I agree 100% with #4. Too often people get freaked out by one time events that won’t ever effect them. There some things to worry about, but with a most valid concerns can be researched fairly quickly before arriving.
The better we can visualize something and remember it, the more we tend to fear it. That’s why singular events like plane crashes or terrorist attacks seem so threatening – much easier to imagine than a generic car accident for most.
If all people had to worry about were plane crashes and terrorism, there would be far, far, far less people getting hurt in the world.
My favorite is #5: There is always a way! Never give up on an idea, no matter how crazy, because there will always be a way to get it done.
I’m completely with you on that one 🙂
Excellent insight as usually Anil. Hacking isnt such a bad thing when you look how you can prepare yourself for the things that are possible to happen. Have a back up and spread your money across your things rather than carrying everything in one place.
That’s an important point, distributing your money and valuables; and generally having a backup for emergencies so you have the means to recover quickly.

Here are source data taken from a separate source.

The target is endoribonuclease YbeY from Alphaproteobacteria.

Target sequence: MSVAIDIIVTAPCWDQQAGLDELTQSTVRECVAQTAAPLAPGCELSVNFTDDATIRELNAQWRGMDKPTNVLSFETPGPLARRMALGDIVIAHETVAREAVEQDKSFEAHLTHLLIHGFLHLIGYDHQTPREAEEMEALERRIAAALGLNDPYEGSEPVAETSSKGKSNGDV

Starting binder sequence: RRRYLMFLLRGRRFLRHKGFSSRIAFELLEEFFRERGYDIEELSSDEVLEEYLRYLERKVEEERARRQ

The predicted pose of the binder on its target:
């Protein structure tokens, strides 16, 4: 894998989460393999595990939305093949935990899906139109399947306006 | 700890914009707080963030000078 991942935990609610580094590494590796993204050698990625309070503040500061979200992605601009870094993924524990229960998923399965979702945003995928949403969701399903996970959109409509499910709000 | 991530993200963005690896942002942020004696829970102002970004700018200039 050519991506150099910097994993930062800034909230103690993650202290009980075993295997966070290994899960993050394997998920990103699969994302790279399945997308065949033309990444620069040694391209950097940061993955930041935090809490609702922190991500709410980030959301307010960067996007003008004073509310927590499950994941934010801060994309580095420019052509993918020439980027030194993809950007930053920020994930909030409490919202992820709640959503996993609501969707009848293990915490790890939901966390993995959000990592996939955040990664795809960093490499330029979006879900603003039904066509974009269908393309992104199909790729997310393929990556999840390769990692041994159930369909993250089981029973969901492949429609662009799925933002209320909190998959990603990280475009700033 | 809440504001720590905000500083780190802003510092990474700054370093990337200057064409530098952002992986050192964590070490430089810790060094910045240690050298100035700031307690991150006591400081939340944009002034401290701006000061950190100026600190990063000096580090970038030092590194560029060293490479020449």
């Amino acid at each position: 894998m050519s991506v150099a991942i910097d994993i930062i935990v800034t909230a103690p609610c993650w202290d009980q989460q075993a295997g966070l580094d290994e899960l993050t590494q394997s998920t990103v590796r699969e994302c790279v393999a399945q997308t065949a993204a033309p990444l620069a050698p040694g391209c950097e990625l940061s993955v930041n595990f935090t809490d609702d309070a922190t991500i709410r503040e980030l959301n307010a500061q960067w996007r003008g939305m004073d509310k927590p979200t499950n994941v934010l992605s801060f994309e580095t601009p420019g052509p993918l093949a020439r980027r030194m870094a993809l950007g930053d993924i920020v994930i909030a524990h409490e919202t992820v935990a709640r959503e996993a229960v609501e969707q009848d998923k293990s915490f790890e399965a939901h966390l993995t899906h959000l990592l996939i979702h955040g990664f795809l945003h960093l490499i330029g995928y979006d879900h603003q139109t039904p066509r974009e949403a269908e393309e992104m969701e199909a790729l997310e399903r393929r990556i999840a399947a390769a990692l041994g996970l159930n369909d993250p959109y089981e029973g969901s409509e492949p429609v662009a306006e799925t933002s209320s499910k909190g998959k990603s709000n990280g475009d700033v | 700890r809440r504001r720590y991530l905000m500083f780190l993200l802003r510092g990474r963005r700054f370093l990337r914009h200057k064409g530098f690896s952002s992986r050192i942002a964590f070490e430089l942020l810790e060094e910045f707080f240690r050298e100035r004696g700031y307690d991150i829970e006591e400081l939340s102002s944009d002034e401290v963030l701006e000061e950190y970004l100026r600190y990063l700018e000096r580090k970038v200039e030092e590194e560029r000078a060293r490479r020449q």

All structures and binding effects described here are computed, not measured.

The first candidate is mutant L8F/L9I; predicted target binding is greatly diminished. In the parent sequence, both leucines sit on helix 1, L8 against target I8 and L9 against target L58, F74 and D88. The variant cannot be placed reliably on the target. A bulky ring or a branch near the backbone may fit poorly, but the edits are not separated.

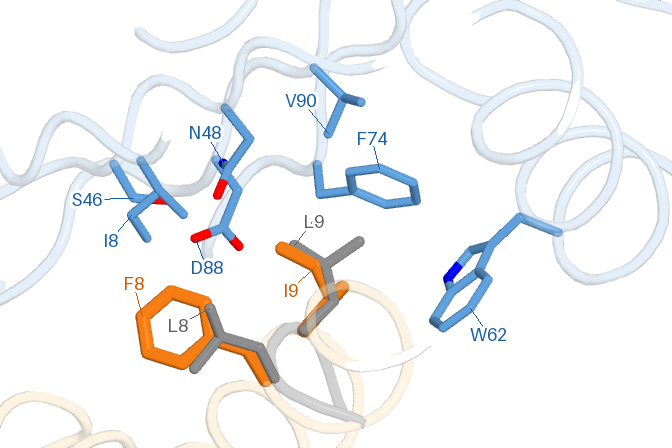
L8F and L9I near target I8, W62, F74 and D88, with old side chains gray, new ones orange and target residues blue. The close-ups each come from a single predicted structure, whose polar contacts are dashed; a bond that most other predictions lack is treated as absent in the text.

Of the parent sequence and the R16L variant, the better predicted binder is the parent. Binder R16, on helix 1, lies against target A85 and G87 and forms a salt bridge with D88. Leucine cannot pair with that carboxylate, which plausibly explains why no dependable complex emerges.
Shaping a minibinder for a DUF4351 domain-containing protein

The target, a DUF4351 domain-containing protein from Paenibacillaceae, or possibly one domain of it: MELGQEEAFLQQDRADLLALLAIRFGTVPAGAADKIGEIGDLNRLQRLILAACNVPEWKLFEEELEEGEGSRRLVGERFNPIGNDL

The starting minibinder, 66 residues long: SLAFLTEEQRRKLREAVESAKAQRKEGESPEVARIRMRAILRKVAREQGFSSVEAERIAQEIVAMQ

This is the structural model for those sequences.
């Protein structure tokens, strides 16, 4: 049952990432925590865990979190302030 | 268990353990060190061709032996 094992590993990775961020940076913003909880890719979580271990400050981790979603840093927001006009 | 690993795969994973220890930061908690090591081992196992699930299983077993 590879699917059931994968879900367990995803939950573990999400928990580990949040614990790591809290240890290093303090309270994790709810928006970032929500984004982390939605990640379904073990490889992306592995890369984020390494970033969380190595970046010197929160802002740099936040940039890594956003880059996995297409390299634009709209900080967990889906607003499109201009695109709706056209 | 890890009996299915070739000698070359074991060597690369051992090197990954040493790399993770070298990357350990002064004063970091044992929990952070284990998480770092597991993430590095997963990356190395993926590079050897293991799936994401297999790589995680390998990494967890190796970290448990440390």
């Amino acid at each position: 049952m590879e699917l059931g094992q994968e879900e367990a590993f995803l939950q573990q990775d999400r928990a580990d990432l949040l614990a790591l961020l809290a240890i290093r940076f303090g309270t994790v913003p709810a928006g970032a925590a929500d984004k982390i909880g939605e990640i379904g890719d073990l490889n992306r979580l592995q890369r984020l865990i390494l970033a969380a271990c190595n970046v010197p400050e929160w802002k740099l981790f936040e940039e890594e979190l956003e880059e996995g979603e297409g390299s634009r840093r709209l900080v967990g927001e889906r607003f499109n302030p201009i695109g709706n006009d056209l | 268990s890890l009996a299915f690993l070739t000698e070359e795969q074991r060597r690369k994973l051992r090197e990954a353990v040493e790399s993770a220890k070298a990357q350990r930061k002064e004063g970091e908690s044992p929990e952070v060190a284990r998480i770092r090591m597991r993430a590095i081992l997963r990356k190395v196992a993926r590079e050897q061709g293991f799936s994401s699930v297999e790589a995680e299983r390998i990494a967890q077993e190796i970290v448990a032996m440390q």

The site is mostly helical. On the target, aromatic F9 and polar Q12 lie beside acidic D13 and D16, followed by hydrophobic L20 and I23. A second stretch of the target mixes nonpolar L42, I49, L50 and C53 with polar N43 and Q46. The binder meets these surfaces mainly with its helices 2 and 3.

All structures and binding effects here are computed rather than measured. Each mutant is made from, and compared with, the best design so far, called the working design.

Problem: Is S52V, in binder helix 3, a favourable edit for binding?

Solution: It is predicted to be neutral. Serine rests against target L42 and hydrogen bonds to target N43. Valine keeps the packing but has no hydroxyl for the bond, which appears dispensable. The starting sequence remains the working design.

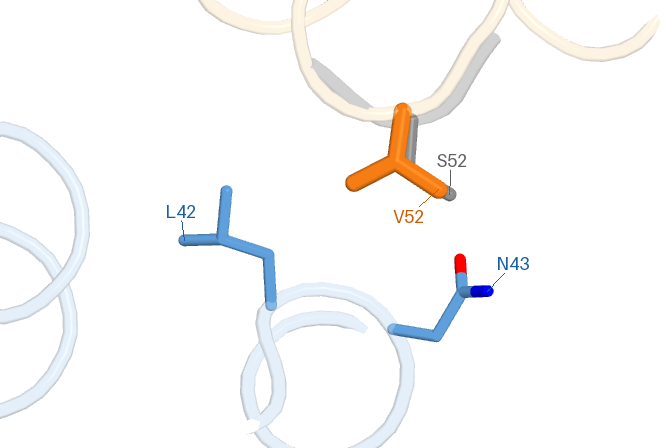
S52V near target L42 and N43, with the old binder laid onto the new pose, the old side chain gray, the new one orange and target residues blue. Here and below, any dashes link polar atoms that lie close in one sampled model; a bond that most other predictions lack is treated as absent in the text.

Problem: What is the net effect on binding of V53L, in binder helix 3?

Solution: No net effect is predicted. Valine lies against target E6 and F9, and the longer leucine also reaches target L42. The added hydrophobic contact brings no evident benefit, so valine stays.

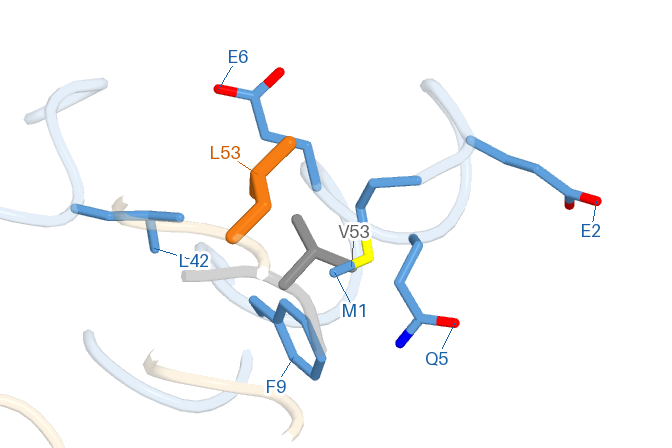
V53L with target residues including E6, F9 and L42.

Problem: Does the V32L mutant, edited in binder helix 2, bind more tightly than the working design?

great tips, I love #5: There is always a way! I strongly believe that too, with everything in life.
The motto of my life as well 🙂
That would mean the Travel Bloggers facebook group is like the IRC for travel bloggers. Got a good script to generate Alexa bots, Anil? Heh
I had my days of.. erm… breaking things online…
I like that – IRC for travel bloggers.
As for Alexa, there are a few ways to do it. You can fairly easily get under 30,000 if you really wanted to. Don’t see the point though, might as well try to do it naturally.
…we’ll have to swap stories next time we meet up 😉
“Learn ahead of time how much it should roughly cost and once you get to where you’re staying you can get the personal advice from your hosts. The real fun is discovering everything else firsthand.” I totally agree with this, I always get excited when I’m on a playing and reading the flight brochure or travel guide trying to figure out how to reach the town paying little and without wasting time, plus getting insights on the city. A good analogy, and I’d say that at the end situations usually fix themselves!
I’m a big believer that over-planning is overrated. Traveling is much simpler than most people assume. Once you arrange the basics, change and circumstance take over, making for memorable trips 🙂
“losing a passport isn’t like losing a leg” – this is going to be my mantra! Great article Anil!